Germany to miss 2030 climate goal without coal phase out

Unless action is taken across the economy, the country will miss emissions goal by wide margin, government report shows

Located in the Rhenish mining area, the lignite-fired power plant Niederaussem is Germany's second largest coal-fired power plant.


Germany will miss its greenhouse gas reduction targets for 2030 in all economic sectors, if no additional climate action measures are taken, according to a report on Germany’s emissions projections for the years until 2035, commissioned by the federal government.

The projections take into account all climate measures decided by summer 2018. Therefore, it does not include a commission proposal to gradually phase out coal by 2038 at the very latest.

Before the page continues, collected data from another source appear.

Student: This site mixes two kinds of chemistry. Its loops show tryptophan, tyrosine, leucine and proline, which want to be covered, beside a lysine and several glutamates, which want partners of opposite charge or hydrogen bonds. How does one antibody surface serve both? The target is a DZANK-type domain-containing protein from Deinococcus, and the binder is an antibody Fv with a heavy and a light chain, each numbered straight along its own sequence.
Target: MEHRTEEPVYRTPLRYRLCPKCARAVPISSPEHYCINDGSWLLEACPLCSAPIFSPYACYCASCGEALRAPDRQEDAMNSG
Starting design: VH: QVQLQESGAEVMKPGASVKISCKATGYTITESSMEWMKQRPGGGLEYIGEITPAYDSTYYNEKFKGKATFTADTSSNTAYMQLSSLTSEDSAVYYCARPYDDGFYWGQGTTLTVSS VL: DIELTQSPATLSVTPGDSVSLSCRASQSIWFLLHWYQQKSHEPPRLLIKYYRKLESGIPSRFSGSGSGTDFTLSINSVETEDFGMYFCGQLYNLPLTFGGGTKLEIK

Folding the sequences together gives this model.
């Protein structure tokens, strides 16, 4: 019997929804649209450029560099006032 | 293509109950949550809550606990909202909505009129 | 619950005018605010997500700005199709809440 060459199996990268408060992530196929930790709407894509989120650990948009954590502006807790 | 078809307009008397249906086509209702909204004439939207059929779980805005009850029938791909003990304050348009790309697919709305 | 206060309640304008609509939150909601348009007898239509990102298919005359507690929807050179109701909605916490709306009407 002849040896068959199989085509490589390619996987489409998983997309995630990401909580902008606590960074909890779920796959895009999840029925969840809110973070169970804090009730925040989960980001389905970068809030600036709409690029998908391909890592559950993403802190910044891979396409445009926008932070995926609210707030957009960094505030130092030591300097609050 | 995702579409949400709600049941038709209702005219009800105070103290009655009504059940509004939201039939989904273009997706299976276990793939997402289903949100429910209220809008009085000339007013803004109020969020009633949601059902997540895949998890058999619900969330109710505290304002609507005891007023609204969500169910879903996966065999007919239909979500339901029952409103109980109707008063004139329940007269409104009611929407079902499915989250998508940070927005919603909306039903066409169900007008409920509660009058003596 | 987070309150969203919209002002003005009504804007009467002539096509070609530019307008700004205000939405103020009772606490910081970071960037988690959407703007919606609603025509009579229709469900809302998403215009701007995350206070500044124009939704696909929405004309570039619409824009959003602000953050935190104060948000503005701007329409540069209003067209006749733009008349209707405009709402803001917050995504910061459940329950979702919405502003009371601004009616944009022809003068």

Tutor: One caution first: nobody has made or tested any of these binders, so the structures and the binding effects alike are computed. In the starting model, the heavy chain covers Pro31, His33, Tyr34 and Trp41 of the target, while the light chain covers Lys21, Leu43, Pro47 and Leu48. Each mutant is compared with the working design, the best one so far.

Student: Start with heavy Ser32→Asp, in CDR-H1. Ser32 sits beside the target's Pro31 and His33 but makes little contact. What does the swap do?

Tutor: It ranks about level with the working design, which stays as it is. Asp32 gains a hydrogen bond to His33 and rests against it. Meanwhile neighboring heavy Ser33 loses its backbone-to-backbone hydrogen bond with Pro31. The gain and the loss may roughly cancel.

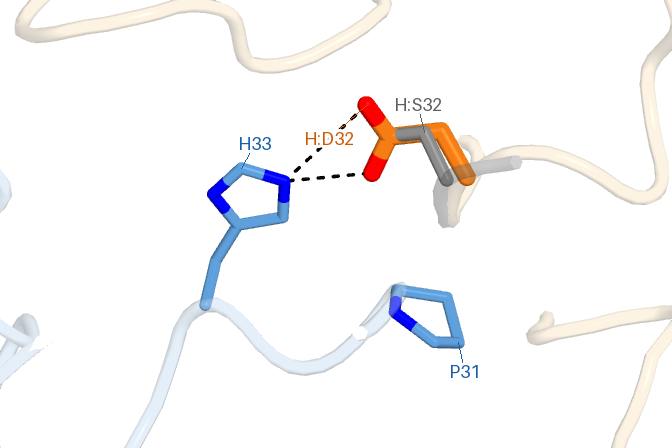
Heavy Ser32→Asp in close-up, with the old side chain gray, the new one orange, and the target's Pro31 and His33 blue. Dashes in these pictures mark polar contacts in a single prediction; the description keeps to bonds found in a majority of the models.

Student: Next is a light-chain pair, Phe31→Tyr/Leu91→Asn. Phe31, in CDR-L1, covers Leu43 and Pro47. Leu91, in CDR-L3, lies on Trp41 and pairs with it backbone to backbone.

The grand coalition’s goal to expand renewables to cover 65% of electricity consumption in 2030, and additional renewables auctions are also not included, as a relevant law had not yet been passed at that time.

Germany will reduce greenhouse gas emissions by 33% by 2020, falling short of the national target of 40%, according to the report. Ten years later, international and European agreements require the government to bring down emissions by at least 55% below 1990 levels. But the data indicates Germany is on track to reduce greenhouse gas emissions by only 42%.

Merkel pledges to make Germany carbon neutral by 2050

After it became clear that Germany will miss its national 2020 goal, it is now under pressure to meet its European target of cutting greenhouse gas emissions by 55% by 2030. To bridge the gap between climate targets and current emission trends, German chancellor Angela Merkel has introduced a “climate cabinet” to ensure more progress on emissions reduction.

The group of ministers with key responsibilities related to climate issues are supposed to come up with a package of legislation to ensure Germany reaches 2030 climate targets, to be introduced by the end of the year. Possible climate action measures that the cabinet is set to discuss now also include CO2 pricing, after the government has shied away from the discussion about what tabloids have already dubbed “yet another tax blow” for fear of angering voters.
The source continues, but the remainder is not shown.